An interactive simulation of a 3D robotic arm controlled by real-time hand tracking via webcam. This system uses MediaPipe and OpenCV to detect hand positions and interpret directional gestures (left, right, up, down) as movement commands. A graphical interface built with Tkinter and Matplotlib visualizes the arm’s response, enabling intuitive, vision-based control for human-robot interaction.
This project focuses on real-time object detection using the YOLOv9 deep learning model. The system captures live video through a camera, processing each frame to detect and classify various objects, such as persons, cell phones, books, and others. With YOLOv9's advanced capabilities, the system ensures fast, accurate identification, making it suitable for applications in surveillance, smart systems, and automated environments where immediate object recognition is required.
This project utilizes the YOLOv8 deep learning model for fire detection in video frames. The system processes recorded video footage to identify and locate fire outbreaks accurately. Trained on a comprehensive fire dataset, YOLOv8 ensures high precision in detecting fire in various environments, making it ideal for post-event analysis and safety monitoring applications.
This project implements a vehicle counting system in lanes using YOLOv8, a state-of-the-art object detection model. The system processes video footage to detect and track vehicles as they pass through predefined lanes. YOLOv8's high-speed and accurate detection capabilities ensure reliable vehicle counting, even in dynamic traffic conditions. This solution is ideal for traffic monitoring, smart city applications, and transportation management, providing real-time insights into vehicle flow and congestion levels.

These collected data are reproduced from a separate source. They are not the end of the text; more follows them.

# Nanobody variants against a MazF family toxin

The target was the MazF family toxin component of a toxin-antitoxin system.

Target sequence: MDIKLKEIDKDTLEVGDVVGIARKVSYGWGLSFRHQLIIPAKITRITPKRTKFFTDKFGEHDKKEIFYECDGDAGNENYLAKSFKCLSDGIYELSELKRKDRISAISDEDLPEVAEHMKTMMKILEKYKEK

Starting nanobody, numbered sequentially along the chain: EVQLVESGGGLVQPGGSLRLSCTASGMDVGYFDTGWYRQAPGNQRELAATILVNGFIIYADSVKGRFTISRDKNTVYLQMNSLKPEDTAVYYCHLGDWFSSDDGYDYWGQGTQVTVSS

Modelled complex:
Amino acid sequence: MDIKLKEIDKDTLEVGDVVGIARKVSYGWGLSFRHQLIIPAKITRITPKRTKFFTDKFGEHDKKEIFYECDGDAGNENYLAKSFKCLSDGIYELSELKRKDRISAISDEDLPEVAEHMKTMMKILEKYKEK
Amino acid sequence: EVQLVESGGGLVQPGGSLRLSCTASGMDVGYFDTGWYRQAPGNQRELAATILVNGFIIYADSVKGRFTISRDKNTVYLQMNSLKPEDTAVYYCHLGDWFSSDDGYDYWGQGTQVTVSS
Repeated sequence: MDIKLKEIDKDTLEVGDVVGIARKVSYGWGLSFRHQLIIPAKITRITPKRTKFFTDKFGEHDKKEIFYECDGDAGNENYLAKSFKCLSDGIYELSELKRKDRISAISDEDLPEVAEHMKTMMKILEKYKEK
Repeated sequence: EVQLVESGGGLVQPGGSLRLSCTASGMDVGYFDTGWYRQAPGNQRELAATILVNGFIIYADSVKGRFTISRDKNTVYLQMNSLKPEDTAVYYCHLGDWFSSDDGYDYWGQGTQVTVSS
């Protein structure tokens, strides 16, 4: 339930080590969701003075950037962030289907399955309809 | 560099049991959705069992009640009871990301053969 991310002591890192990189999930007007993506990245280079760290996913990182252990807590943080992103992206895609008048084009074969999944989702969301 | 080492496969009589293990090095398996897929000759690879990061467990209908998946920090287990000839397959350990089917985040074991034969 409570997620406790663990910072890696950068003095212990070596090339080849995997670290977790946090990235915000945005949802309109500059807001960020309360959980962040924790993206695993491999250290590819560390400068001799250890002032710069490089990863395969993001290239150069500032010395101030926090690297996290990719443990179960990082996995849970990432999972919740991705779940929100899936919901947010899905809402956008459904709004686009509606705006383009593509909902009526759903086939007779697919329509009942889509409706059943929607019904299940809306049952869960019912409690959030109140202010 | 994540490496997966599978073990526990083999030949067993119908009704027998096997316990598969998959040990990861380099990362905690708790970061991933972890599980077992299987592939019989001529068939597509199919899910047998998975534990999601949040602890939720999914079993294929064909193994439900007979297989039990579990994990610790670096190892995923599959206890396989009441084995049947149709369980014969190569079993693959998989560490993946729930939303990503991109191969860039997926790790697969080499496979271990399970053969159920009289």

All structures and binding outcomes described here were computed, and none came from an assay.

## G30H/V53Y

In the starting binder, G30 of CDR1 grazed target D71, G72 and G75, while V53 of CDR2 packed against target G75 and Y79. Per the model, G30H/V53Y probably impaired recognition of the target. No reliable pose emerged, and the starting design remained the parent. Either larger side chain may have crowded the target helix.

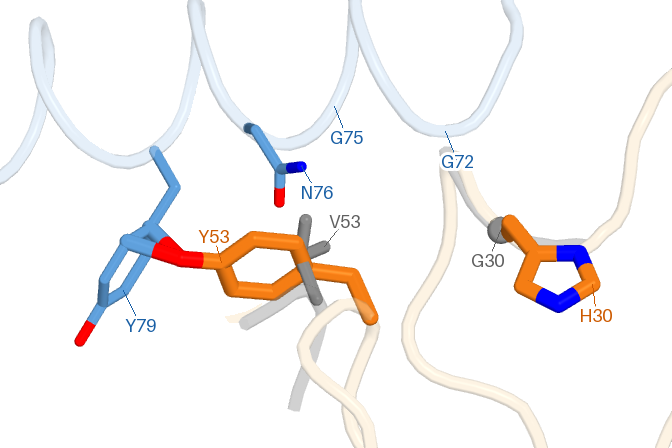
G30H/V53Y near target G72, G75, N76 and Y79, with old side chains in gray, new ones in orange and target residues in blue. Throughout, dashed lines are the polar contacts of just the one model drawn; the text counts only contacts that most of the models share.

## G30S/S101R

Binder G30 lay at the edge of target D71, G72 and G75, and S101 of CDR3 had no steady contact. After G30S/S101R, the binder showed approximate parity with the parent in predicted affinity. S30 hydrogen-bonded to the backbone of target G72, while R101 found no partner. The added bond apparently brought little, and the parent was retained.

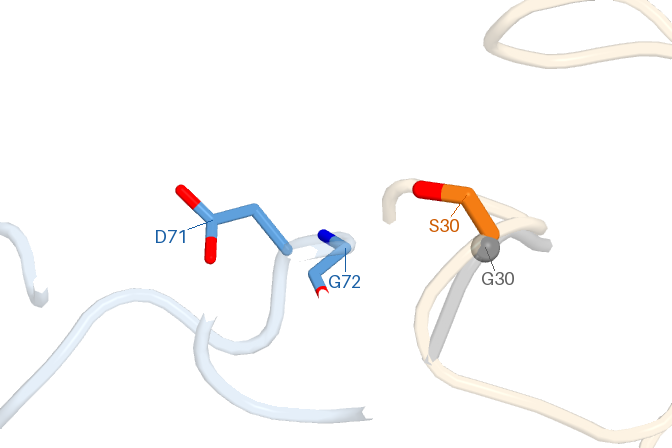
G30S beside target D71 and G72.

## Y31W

This project utilizes YOLOv11 for vehicle speed detection through video analysis. The system captures video frames from surveillance cameras and processes them in real-time to detect and track vehicles. By analyzing the time it takes for a vehicle to pass between predefined points in the video, the system calculates the speed of each vehicle. YOLOv11's advanced object detection capabilities ensure accurate vehicle detection and tracking, making this solution ideal for traffic monitoring, law enforcement, and smart city applications to detect speeding vehicles in real-time.